Diantaranya adalah seorang ibu yang pontang-panting menyelamatkan diri dari
kejaran air laut di belakangnya. Sementara kedua tangannya mendekap sesosok
bayi merah yang tak henti-hentinya menangis. Ibu itu berlari jaatuh bangun
diantara mayat-mayat yang berserakan. Sementara badai terus mengejar. Tak kenal
ampun ingin merenggut nyawanya.
Hingga sampailah ibu itu pada
batas kemampuannya. Ia tak sanggup berlari lagi. Si bayi terlepas dari
gendongannya dan jatuh ke tanah. Sementara laut semakin dekat ke arahnya.
Melihat itu si ibu berusaha bangkit kembali. Tapi rupanya ia telah kehabisan
tenaga. Ia pun hanya bisa mengangkat tangan dan berdoa. “Ya Tuhan. Apa pun
kahendakmu akan kuterima dengan rela. Tapi kumohon, jangan ambil nyawa anakku
sementara aku masih hidup di sisinya.” Setelah memanjatkan doa itu si ibu rebah
ke tanah. Sementara si bayi masih bertahan dengan tangisannya. Laut segera
bersiap melahap mereka ketika tiba-tiba terdengar suara menyerunya. “Hentikan!

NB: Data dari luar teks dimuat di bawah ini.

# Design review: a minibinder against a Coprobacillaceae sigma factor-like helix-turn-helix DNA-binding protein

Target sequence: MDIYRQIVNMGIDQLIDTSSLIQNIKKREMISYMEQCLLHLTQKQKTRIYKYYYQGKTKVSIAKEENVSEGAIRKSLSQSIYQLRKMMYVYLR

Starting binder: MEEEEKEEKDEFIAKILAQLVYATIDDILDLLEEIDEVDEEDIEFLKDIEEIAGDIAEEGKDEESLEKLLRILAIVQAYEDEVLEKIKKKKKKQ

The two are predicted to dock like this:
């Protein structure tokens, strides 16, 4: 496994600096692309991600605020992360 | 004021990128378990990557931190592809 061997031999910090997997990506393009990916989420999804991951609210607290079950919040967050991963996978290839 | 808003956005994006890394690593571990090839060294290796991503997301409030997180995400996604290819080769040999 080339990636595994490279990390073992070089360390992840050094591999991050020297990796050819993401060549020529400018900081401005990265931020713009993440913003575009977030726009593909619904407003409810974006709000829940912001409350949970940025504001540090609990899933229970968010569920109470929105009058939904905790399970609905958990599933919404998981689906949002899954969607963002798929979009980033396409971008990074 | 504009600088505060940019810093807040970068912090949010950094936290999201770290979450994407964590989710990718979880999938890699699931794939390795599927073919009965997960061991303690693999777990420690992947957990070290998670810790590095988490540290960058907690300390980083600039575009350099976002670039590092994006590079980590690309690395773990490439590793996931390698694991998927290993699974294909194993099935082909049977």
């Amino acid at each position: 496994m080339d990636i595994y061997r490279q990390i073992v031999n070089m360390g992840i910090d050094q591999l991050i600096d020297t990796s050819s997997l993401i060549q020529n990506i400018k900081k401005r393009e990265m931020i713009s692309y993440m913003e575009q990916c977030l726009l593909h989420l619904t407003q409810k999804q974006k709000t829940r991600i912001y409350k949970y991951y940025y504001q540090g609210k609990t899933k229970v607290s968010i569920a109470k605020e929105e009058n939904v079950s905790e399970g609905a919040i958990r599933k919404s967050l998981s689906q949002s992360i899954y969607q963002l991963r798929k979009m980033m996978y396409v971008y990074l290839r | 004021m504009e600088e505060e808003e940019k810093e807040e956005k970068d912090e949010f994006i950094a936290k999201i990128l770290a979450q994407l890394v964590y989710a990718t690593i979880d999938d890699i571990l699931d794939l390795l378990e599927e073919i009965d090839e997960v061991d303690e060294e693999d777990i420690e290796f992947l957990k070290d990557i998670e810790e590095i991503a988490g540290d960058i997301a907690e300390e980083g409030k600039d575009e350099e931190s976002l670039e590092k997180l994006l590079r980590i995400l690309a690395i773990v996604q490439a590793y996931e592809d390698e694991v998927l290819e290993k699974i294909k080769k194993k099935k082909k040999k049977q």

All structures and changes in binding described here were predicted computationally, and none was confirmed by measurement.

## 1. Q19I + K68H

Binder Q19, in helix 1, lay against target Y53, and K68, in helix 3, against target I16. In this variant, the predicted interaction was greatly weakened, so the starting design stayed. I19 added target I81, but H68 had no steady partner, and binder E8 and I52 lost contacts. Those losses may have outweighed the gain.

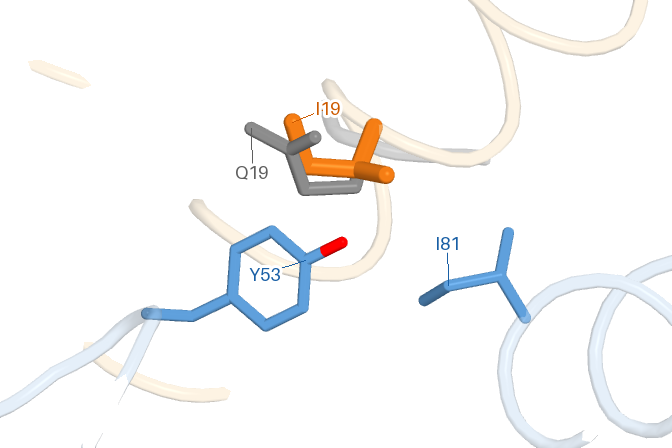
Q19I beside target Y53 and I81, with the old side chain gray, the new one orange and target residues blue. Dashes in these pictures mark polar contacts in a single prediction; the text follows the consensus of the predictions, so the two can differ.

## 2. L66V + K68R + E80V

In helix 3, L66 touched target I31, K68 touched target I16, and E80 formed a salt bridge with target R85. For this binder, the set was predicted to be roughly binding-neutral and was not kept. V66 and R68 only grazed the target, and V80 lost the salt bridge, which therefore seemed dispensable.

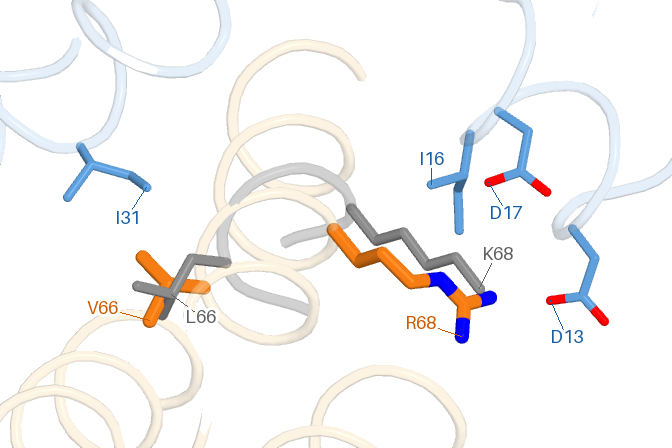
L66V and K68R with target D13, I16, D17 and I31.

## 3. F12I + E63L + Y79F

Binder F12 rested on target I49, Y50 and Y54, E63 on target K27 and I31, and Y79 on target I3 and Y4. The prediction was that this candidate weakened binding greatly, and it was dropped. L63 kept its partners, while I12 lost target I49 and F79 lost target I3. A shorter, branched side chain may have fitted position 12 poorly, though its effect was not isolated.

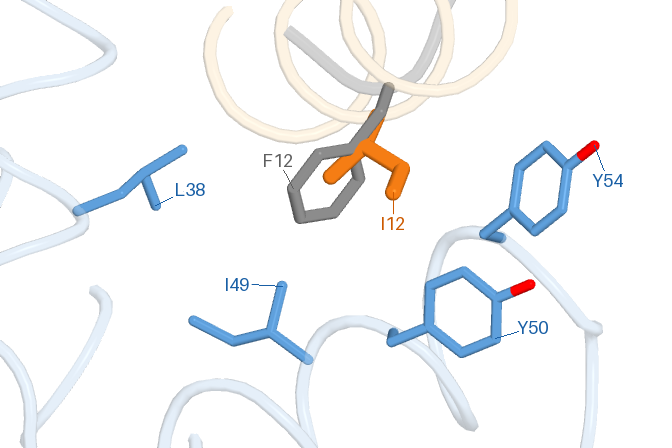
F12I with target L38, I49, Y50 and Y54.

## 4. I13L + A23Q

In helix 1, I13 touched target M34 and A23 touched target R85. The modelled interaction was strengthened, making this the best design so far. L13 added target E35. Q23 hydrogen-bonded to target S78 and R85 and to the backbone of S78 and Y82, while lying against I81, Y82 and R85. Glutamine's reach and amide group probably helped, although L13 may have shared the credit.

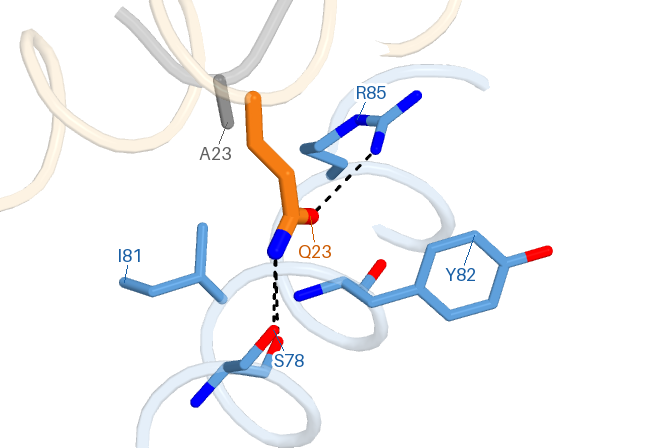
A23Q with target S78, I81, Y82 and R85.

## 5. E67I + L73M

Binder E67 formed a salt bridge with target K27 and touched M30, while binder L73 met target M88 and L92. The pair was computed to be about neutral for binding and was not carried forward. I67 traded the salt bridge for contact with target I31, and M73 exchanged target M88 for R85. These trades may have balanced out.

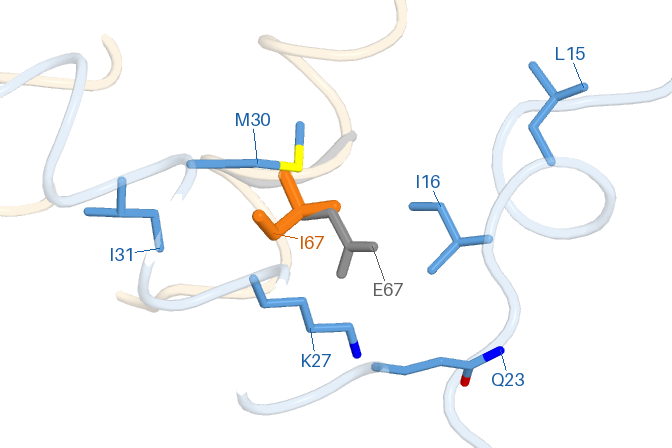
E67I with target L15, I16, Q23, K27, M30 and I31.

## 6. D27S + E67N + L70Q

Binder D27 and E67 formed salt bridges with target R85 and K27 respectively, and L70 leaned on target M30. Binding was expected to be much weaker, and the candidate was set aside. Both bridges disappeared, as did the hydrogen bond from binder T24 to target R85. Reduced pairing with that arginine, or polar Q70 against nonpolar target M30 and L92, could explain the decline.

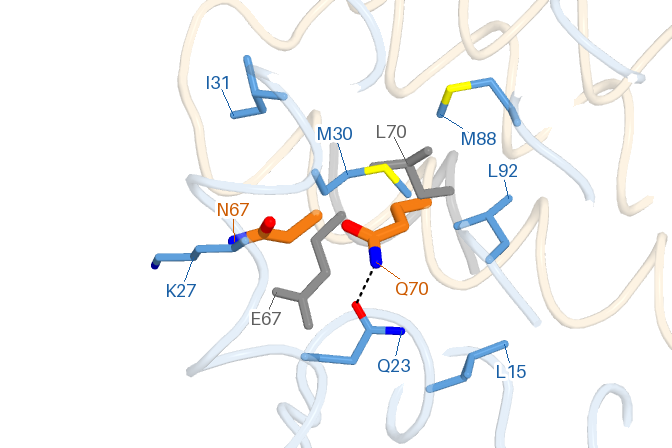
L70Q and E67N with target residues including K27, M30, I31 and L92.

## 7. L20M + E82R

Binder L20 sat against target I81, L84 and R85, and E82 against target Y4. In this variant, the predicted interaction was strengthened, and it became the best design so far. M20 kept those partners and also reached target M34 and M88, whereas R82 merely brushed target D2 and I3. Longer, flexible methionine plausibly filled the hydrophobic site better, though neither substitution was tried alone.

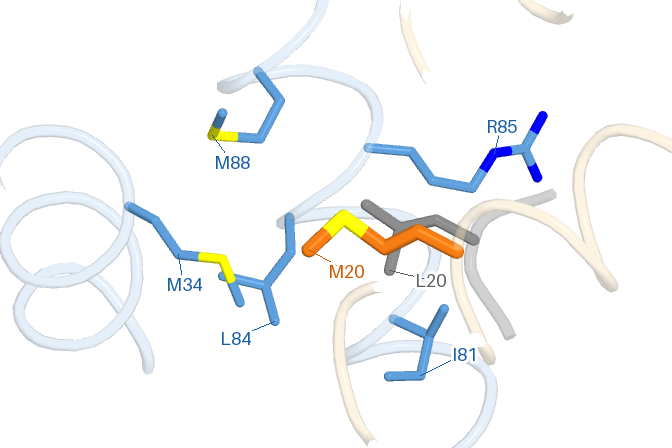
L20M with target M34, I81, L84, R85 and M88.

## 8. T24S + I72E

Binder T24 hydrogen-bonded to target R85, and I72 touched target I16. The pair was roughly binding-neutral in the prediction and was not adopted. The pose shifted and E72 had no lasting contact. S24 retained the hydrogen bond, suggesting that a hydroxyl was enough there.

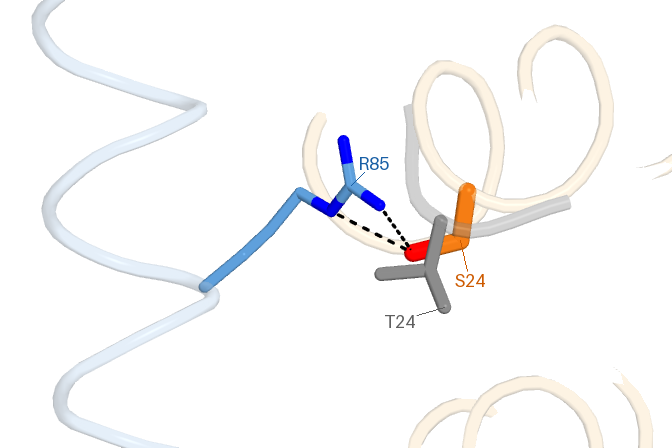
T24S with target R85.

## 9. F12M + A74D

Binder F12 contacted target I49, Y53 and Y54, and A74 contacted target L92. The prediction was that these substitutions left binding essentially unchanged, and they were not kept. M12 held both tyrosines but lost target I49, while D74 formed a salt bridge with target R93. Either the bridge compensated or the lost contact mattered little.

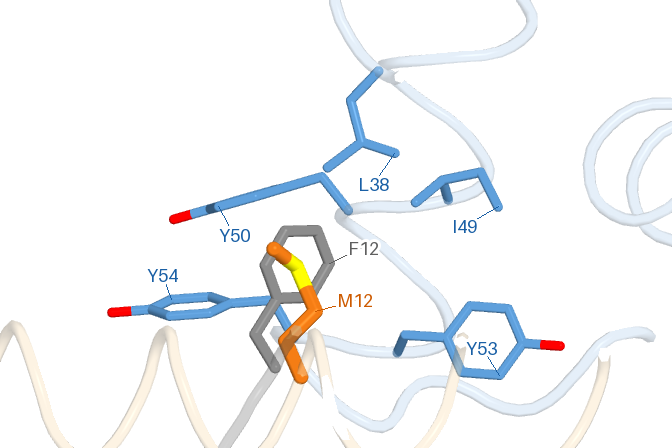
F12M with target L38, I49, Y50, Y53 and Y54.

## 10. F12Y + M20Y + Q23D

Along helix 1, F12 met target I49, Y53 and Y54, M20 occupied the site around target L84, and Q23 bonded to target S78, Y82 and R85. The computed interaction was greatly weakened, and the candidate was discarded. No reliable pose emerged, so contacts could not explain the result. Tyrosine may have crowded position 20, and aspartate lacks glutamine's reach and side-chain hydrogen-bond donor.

Jangan kalian teruskan!” Laut menghentikan laju badainya. Gunungpun tak beraksi
lagi. Sementara hutan menghentikan longsoran tanahnya. “Siapa kau?” Seru mereka
serempak. Sumber suara itu kembali berujar dari atas langit. “Aku membawa pesan
Dari Tuhan untuk kkalian. Apa yang kalian lakukan itu belum waktunya.” “Apa
katamu? Kami rasa sudah waktunya untuk memberi pelajaran pada mereka.” Angin
membela diri mewakili sahabat-sahabatnya. “Tuhan telah menentukan kapan mereka
akan binasa. Tuhan pula yang menentukan kapan kehidupan ini akan berakhir. Tak
ada hak bagi kalian untuk mendahului ketetapan itu? Lagipula apakah kalian
sudah lupa. Bahwa Tuhan maha pengasih, maha penyayang? Tidakkah kalian lihat
betapa lemah bayi yang masih menyusu pada ibunya? Juga betapa khusyu`nya mereka
yang berdo`a sambil menyebut nama-Nya? Tuhan tak akan menurunkan azabnya,
selama masih ida itu semua. Lalu mengapa kalian mengambil alih posisi seolah
kalian menjadi Tuhan? Padahal kalian adalah juga hamba ciptaan-Nya yang juga
haarus tunduk pada ketetapannya?” Mereka semua diam. Tak ada yang berani
membantah. Kini tahulah mereka bahwa apa yang mereka lakukan itu adalah
semata-mata karana kekesalan mereka pada ulah sebagian manusia. Mereka juga
menyadari, bahwa tuhan tak merestui perbuatan mereka itu. Kini mereka hanya
bisa tunduk, pasrah pada apa yang akan Tuhan lakukan terhadap mereka.